→ TASK DETAILS
Give the lines again exactly as they appear below, from the line with "User: How about K58S with A110S?" to the line with "User: What happens with R56W and E111S?", both included, and only those lines. Leave every picture out.

→ SUPPLIED MATERIAL
┄┄┄┄┄┄┄┄┄┄

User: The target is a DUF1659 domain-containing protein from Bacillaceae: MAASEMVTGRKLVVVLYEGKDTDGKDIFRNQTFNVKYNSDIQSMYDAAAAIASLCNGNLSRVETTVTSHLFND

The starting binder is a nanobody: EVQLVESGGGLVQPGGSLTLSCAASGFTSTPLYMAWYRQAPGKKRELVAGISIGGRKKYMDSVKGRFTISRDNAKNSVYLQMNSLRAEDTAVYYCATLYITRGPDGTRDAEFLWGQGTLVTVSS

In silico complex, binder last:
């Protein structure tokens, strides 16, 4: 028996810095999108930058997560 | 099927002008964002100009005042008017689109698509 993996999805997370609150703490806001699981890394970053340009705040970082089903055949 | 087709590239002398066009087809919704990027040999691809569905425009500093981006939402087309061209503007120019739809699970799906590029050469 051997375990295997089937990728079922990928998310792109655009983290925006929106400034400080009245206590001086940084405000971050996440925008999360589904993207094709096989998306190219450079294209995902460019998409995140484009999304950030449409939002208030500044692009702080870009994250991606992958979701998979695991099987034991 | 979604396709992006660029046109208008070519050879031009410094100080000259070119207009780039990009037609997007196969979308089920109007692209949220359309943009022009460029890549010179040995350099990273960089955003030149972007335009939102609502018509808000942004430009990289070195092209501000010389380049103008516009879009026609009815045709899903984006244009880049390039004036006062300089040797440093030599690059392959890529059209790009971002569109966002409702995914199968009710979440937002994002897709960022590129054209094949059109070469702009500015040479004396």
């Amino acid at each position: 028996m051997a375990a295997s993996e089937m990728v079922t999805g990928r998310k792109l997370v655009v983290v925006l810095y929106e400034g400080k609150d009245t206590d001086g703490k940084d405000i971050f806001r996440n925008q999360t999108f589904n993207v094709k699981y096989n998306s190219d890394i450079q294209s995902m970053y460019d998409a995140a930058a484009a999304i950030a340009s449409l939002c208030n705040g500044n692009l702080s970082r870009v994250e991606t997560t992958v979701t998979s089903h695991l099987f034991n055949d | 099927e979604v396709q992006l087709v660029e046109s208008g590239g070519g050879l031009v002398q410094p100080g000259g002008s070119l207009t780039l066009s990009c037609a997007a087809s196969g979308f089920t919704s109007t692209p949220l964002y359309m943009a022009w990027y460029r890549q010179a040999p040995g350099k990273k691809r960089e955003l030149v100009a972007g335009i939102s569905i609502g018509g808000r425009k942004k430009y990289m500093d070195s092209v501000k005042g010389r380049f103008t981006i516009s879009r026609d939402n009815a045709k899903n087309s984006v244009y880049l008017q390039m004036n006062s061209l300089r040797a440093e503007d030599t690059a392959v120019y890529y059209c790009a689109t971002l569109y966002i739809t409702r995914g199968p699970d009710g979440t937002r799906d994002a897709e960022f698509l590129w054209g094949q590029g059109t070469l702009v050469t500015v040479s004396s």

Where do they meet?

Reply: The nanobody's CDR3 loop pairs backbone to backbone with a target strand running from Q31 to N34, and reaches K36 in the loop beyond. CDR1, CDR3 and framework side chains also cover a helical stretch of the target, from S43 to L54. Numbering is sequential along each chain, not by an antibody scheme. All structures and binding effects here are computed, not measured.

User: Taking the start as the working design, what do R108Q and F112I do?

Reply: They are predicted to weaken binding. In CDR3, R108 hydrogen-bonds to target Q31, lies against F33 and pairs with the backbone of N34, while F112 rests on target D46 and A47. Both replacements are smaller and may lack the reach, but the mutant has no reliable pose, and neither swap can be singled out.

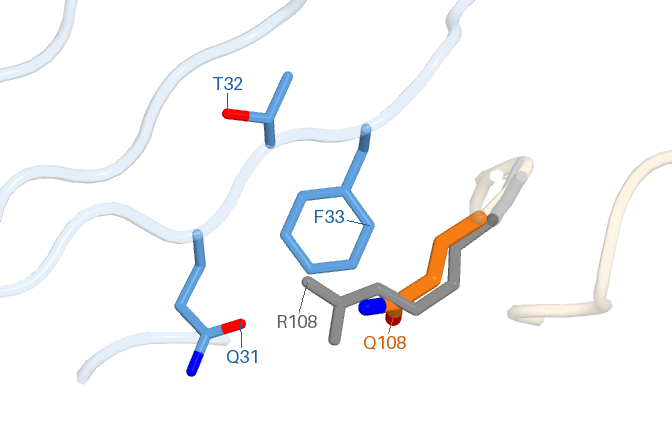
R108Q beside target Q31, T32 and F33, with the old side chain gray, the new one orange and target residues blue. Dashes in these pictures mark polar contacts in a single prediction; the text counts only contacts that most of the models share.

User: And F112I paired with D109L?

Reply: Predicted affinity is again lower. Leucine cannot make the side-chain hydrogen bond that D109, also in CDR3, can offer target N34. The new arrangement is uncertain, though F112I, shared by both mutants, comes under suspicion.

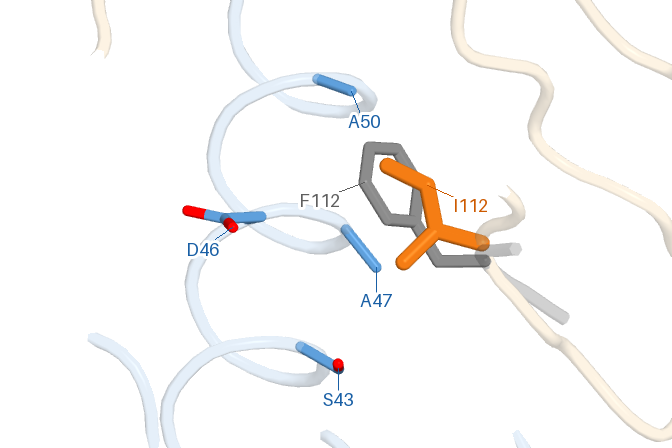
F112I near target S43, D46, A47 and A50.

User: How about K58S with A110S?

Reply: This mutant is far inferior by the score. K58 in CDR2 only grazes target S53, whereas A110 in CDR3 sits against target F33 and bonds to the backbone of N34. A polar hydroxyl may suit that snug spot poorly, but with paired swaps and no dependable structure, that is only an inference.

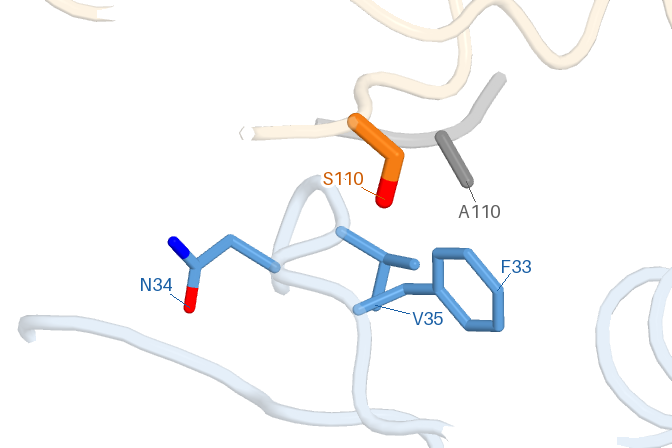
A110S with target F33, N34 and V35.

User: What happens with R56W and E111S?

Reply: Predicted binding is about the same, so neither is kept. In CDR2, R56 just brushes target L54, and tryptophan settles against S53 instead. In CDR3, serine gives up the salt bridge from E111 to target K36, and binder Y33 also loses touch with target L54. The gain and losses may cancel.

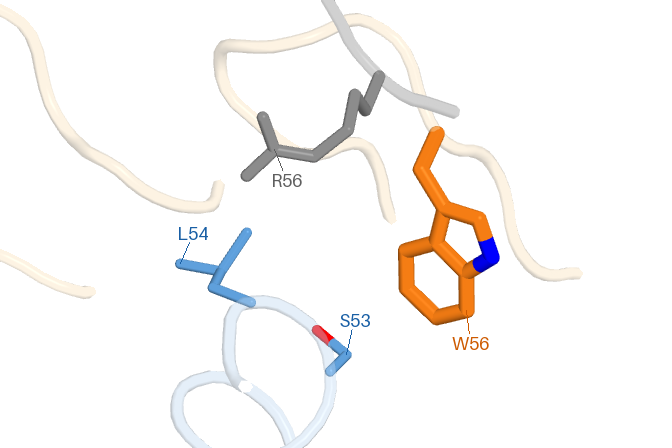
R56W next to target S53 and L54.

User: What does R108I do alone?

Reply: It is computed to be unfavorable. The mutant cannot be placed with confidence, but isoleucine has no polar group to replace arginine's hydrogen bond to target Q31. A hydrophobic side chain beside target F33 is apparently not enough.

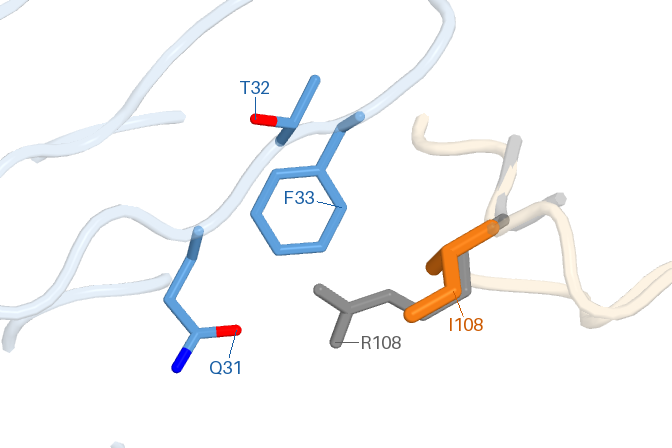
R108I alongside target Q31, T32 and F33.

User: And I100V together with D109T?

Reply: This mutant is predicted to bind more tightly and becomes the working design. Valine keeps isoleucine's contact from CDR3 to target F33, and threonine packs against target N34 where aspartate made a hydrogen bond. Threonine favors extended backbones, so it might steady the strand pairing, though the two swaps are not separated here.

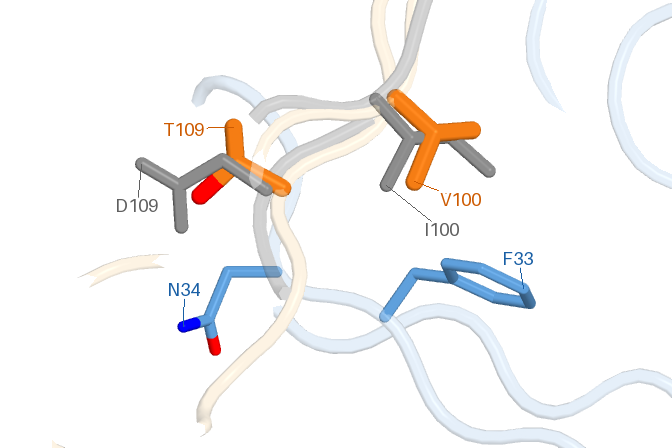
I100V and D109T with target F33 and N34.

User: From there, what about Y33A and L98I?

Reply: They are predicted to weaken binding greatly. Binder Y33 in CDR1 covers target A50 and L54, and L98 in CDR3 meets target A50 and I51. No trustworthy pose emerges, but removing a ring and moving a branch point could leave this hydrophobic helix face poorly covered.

┄┄┄┄┄┄┄┄┄┄

→ REPLY TO THE TASK
User: How about K58S with A110S?

Reply: This mutant is far inferior by the score. K58 in CDR2 only grazes target S53, whereas A110 in CDR3 sits against target F33 and bonds to the backbone of N34. A polar hydroxyl may suit that snug spot poorly, but with paired swaps and no dependable structure, that is only an inference.

A110S with target F33, N34 and V35.

User: What happens with R56W and E111S?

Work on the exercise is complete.